Michael DuBose, Managing Director bei Kroll, warnt alle Anwender davor, Probleme bei der Datensicherheit unter den Tisch zu kehren. Aus Angst vor einem schlechten Leumund und haftungsrechtlichen Konsequenzen werde häufig versucht, bei der Aufklärung von Datenverlusten zu bremsen. DuBose berichtet aus der Praxis, dass ergebnisoffene und großflächige Untersuchungen auch lohnend sein können.
So habe ein Kroll-Kunde nach einem Hacker-Angriff angenommen, dass über drei Monate 250.000 Kreditkartennummern samt PINs von Cyber-Kriminellen hätten gelesen werden können. Eine genauere Untersuchung habe gezeigt, dass nur ein Kreditkarten-Typs bloß gelegen habe, und das nur 21 Tage lang. Betroffen waren laut DuBose tatsächlich weniger als 30.000 Kreditkartennummern. Der Schaden sei somit um 1,3 Millionen US-Dollar geringer ausgefallen als ursprünglich angenommen.

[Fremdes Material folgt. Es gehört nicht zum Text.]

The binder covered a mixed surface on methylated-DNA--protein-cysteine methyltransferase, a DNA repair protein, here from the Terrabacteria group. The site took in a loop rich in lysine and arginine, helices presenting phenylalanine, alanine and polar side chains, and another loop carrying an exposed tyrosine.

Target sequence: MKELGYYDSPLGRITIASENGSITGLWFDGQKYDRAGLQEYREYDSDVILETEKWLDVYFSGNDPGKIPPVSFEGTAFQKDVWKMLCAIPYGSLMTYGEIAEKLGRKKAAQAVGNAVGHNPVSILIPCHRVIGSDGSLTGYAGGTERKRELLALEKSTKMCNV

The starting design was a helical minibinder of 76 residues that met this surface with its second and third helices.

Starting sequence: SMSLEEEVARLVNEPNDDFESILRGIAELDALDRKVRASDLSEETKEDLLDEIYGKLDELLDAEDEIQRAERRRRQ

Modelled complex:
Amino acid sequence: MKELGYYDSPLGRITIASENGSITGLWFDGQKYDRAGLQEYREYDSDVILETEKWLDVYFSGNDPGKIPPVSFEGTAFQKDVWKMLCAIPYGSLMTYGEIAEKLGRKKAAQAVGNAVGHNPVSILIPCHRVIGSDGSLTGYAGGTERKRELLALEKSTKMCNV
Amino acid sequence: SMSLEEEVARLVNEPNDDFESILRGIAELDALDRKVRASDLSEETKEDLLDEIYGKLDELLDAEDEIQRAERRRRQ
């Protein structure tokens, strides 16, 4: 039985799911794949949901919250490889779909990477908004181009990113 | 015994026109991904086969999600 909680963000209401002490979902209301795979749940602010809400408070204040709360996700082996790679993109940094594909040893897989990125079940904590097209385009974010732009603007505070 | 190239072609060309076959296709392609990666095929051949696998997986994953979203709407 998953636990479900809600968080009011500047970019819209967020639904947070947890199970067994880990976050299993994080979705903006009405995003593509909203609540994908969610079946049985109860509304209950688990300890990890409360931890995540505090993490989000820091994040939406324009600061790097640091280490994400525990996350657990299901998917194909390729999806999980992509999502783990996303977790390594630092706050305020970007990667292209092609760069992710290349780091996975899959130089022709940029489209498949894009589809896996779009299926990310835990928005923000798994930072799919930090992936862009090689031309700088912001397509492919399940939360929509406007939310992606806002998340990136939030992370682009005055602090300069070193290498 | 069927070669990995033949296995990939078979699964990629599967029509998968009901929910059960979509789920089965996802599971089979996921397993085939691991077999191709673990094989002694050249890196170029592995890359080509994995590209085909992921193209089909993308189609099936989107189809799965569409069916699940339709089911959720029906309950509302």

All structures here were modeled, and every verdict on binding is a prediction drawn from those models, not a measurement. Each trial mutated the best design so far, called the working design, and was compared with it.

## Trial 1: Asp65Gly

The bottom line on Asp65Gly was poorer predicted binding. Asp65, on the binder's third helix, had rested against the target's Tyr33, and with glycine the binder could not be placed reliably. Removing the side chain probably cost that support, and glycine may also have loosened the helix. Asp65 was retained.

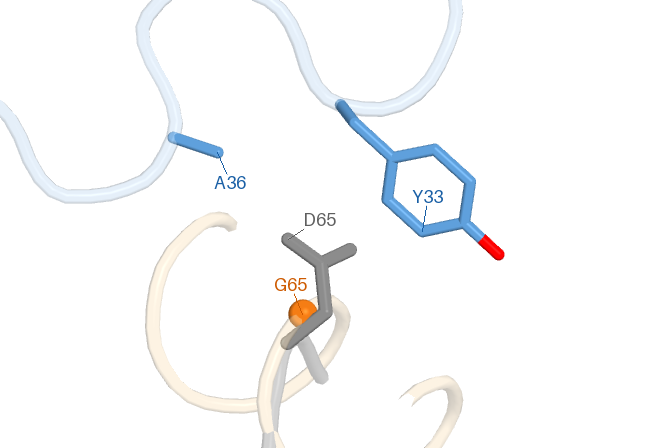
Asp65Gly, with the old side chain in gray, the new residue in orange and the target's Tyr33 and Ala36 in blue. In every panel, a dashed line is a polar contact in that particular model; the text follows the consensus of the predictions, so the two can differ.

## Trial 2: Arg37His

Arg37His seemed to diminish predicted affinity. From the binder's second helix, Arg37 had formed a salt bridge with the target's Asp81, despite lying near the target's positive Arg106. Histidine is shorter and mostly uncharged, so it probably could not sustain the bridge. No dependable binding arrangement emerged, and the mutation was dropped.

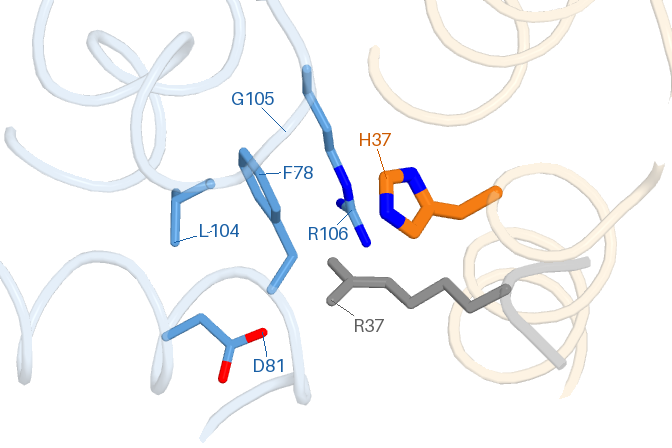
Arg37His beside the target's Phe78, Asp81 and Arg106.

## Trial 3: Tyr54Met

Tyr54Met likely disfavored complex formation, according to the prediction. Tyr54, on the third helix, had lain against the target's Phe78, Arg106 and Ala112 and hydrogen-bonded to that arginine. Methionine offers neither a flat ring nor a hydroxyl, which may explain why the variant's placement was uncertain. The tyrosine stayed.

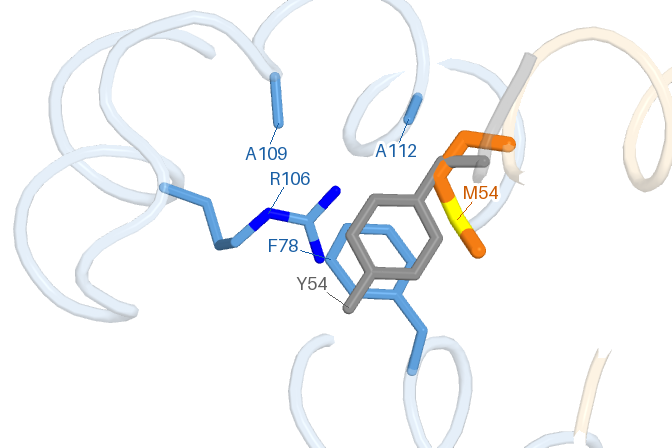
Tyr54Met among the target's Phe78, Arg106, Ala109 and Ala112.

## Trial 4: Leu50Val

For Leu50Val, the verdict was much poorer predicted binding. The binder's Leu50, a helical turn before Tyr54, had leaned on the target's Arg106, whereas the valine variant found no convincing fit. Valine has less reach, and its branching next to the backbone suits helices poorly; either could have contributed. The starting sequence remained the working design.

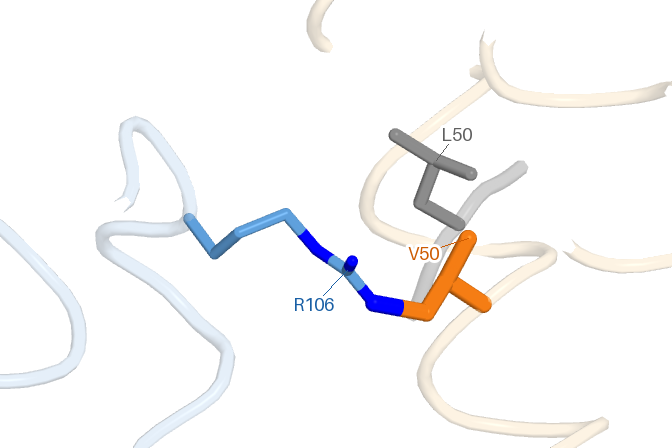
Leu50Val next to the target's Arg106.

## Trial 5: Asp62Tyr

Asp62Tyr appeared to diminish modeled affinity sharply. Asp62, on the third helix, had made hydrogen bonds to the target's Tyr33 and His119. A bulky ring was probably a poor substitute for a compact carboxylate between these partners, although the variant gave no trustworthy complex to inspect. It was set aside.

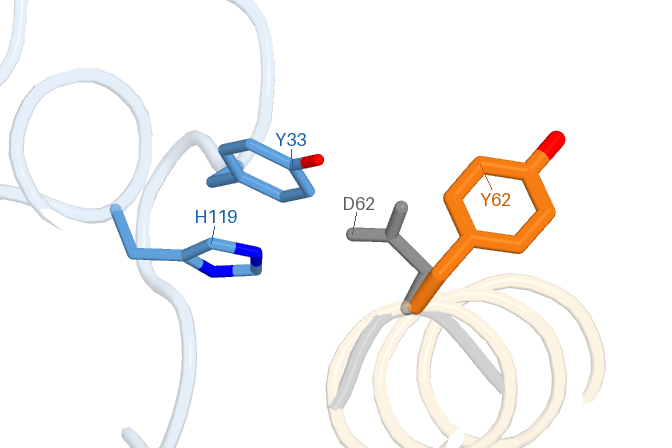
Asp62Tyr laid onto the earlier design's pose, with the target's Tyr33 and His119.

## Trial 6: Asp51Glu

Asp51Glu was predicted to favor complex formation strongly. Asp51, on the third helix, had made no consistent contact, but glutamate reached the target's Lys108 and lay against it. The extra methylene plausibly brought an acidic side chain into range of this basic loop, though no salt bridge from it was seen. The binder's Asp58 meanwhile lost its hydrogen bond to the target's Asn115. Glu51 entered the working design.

Zentraler Ansatzpunkt zur Verbesserung der Cyber-Sicherheit sei eine umfassende Risiko-Überprüfung, die Penetration Testing und eine gründliche Kontrolle der Sicherheitsprotokolle beinhalten sollte, so DuBose. Mit Hilfe von Network Mapping lasse sich feststellen, wie es um die Netzwerk-Konnektivität bestellt sei und wo die wertvollen digitalen Daten im Unternehmen lagern. Überraschend häufig fehle zu derartigen Fragen das institutionelle Wissen in den Firmen.
Cyber-Sicherheit müsse in jedem Unternehmen als Priorität behandelt werden – mit Verantwortlichkeit und Kontrolle auf Vorstandsebene und einer wohlüberlegten Ressourcen-Allokation. „Darüber hinaus müssen die Firmen begreifen, dass Compliance mit branchenspezifischen Vorgaben alleine nicht ausreicht, um adäquate Sicherheit für Daten und Netzwerk zu gewährleisten", so DuBose.